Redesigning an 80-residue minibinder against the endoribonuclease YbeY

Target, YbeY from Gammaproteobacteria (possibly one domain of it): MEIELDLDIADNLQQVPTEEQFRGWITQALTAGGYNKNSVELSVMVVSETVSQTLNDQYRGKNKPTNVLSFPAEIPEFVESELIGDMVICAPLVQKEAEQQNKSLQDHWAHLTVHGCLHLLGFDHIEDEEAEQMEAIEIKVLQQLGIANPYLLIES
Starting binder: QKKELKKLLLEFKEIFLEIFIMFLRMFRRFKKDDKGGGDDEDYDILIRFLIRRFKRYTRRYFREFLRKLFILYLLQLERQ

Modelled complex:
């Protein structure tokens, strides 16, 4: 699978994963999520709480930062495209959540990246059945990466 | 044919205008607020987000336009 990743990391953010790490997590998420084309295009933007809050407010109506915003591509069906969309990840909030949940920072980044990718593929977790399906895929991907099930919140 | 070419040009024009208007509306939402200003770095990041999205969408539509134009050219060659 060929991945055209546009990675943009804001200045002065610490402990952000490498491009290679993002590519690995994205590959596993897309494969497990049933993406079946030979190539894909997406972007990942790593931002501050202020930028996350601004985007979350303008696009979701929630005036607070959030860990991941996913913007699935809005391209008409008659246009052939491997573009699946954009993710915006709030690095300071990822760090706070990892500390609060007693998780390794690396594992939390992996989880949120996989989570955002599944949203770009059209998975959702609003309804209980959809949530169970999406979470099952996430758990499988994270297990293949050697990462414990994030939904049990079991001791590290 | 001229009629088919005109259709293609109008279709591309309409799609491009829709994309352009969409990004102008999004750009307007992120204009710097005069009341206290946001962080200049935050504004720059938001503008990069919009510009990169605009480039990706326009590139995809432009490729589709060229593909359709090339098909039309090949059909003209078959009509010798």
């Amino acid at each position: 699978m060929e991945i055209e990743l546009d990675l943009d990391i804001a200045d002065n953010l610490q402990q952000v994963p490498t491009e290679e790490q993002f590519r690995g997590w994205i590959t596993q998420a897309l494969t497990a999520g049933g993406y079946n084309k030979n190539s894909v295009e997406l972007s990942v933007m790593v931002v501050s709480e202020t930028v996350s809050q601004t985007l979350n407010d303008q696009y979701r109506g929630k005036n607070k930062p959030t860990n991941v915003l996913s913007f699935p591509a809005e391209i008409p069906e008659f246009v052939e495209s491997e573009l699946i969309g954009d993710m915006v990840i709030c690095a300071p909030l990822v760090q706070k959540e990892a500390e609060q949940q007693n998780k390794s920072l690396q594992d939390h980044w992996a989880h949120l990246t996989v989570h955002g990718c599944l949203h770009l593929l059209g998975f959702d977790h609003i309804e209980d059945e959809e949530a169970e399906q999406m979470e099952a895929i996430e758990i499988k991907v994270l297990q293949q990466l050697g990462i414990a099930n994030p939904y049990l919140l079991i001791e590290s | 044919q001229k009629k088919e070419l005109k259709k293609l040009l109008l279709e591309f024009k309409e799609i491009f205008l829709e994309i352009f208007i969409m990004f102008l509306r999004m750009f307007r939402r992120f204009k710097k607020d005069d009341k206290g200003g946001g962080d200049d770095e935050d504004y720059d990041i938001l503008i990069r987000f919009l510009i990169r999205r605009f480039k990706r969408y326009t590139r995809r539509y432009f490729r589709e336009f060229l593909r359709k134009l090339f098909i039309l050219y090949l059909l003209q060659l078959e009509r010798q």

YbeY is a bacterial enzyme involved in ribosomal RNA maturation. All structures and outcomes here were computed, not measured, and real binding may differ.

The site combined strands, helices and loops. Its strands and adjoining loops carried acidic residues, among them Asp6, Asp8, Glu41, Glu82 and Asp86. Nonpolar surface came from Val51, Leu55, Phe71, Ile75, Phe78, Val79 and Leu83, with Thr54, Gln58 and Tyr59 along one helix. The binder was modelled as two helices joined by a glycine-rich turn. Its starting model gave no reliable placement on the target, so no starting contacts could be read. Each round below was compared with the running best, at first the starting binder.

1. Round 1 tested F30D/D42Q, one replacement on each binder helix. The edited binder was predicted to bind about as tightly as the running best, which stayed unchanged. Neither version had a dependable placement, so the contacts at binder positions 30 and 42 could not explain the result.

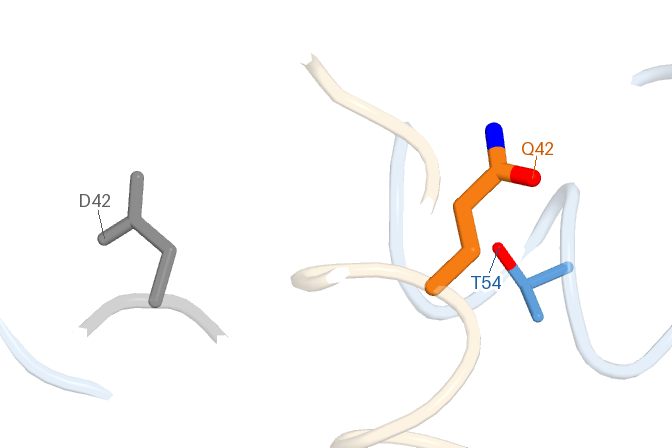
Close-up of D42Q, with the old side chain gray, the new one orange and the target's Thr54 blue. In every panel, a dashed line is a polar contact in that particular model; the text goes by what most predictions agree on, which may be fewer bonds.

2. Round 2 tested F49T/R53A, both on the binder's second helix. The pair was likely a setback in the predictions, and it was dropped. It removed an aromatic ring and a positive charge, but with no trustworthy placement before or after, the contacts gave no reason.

──────

Pictures stay out. Write out everything else in the material exactly.

Redesigning an 80-residue minibinder against the endoribonuclease YbeY

Target, YbeY from Gammaproteobacteria (possibly one domain of it): MEIELDLDIADNLQQVPTEEQFRGWITQALTAGGYNKNSVELSVMVVSETVSQTLNDQYRGKNKPTNVLSFPAEIPEFVESELIGDMVICAPLVQKEAEQQNKSLQDHWAHLTVHGCLHLLGFDHIEDEEAEQMEAIEIKVLQQLGIANPYLLIES
Starting binder: QKKELKKLLLEFKEIFLEIFIMFLRMFRRFKKDDKGGGDDEDYDILIRFLIRRFKRYTRRYFREFLRKLFILYLLQLERQ

Modelled complex:
């Protein structure tokens, strides 16, 4: 699978994963999520709480930062495209959540990246059945990466 | 044919205008607020987000336009 990743990391953010790490997590998420084309295009933007809050407010109506915003591509069906969309990840909030949940920072980044990718593929977790399906895929991907099930919140 | 070419040009024009208007509306939402200003770095990041999205969408539509134009050219060659 060929991945055209546009990675943009804001200045002065610490402990952000490498491009290679993002590519690995994205590959596993897309494969497990049933993406079946030979190539894909997406972007990942790593931002501050202020930028996350601004985007979350303008696009979701929630005036607070959030860990991941996913913007699935809005391209008409008659246009052939491997573009699946954009993710915006709030690095300071990822760090706070990892500390609060007693998780390794690396594992939390992996989880949120996989989570955002599944949203770009059209998975959702609003309804209980959809949530169970999406979470099952996430758990499988994270297990293949050697990462414990994030939904049990079991001791590290 | 001229009629088919005109259709293609109008279709591309309409799609491009829709994309352009969409990004102008999004750009307007992120204009710097005069009341206290946001962080200049935050504004720059938001503008990069919009510009990169605009480039990706326009590139995809432009490729589709060229593909359709090339098909039309090949059909003209078959009509010798």
């Amino acid at each position: 699978m060929e991945i055209e990743l546009d990675l943009d990391i804001a200045d002065n953010l610490q402990q952000v994963p490498t491009e290679e790490q993002f590519r690995g997590w994205i590959t596993q998420a897309l494969t497990a999520g049933g993406y079946n084309k030979n190539s894909v295009e997406l972007s990942v933007m790593v931002v501050s709480e202020t930028v996350s809050q601004t985007l979350n407010d303008q696009y979701r109506g929630k005036n607070k930062p959030t860990n991941v915003l996913s913007f699935p591509a809005e391209i008409p069906e008659f246009v052939e495209s491997e573009l699946i969309g954009d993710m915006v990840i709030c690095a300071p909030l990822v760090q706070k959540e990892a500390e609060q949940q007693n998780k390794s920072l690396q594992d939390h980044w992996a989880h949120l990246t996989v989570h955002g990718c599944l949203h770009l593929l059209g998975f959702d977790h609003i309804e209980d059945e959809e949530a169970e399906q999406m979470e099952a895929i996430e758990i499988k991907v994270l297990q293949q990466l050697g990462i414990a099930n994030p939904y049990l919140l079991i001791e590290s | 044919q001229k009629k088919e070419l005109k259709k293609l040009l109008l279709e591309f024009k309409e799609i491009f205008l829709e994309i352009f208007i969409m990004f102008l509306r999004m750009f307007r939402r992120f204009k710097k607020d005069d009341k206290g200003g946001g962080d200049d770095e935050d504004y720059d990041i938001l503008i990069r987000f919009l510009i990169r999205r605009f480039k990706r969408y326009t590139r995809r539509y432009f490729r589709e336009f060229l593909r359709k134009l090339f098909i039309l050219y090949l059909l003209q060659l078959e009509r010798q």

YbeY is a bacterial enzyme involved in ribosomal RNA maturation. All structures and outcomes here were computed, not measured, and real binding may differ.

The site combined strands, helices and loops. Its strands and adjoining loops carried acidic residues, among them Asp6, Asp8, Glu41, Glu82 and Asp86. Nonpolar surface came from Val51, Leu55, Phe71, Ile75, Phe78, Val79 and Leu83, with Thr54, Gln58 and Tyr59 along one helix. The binder was modelled as two helices joined by a glycine-rich turn. Its starting model gave no reliable placement on the target, so no starting contacts could be read. Each round below was compared with the running best, at first the starting binder.

1. Round 1 tested F30D/D42Q, one replacement on each binder helix. The edited binder was predicted to bind about as tightly as the running best, which stayed unchanged. Neither version had a dependable placement, so the contacts at binder positions 30 and 42 could not explain the result.

Close-up of D42Q, with the old side chain gray, the new one orange and the target's Thr54 blue. In every panel, a dashed line is a polar contact in that particular model; the text goes by what most predictions agree on, which may be fewer bonds.

2. Round 2 tested F49T/R53A, both on the binder's second helix. The pair was likely a setback in the predictions, and it was dropped. It removed an aromatic ring and a positive charge, but with no trustworthy placement before or after, the contacts gave no reason.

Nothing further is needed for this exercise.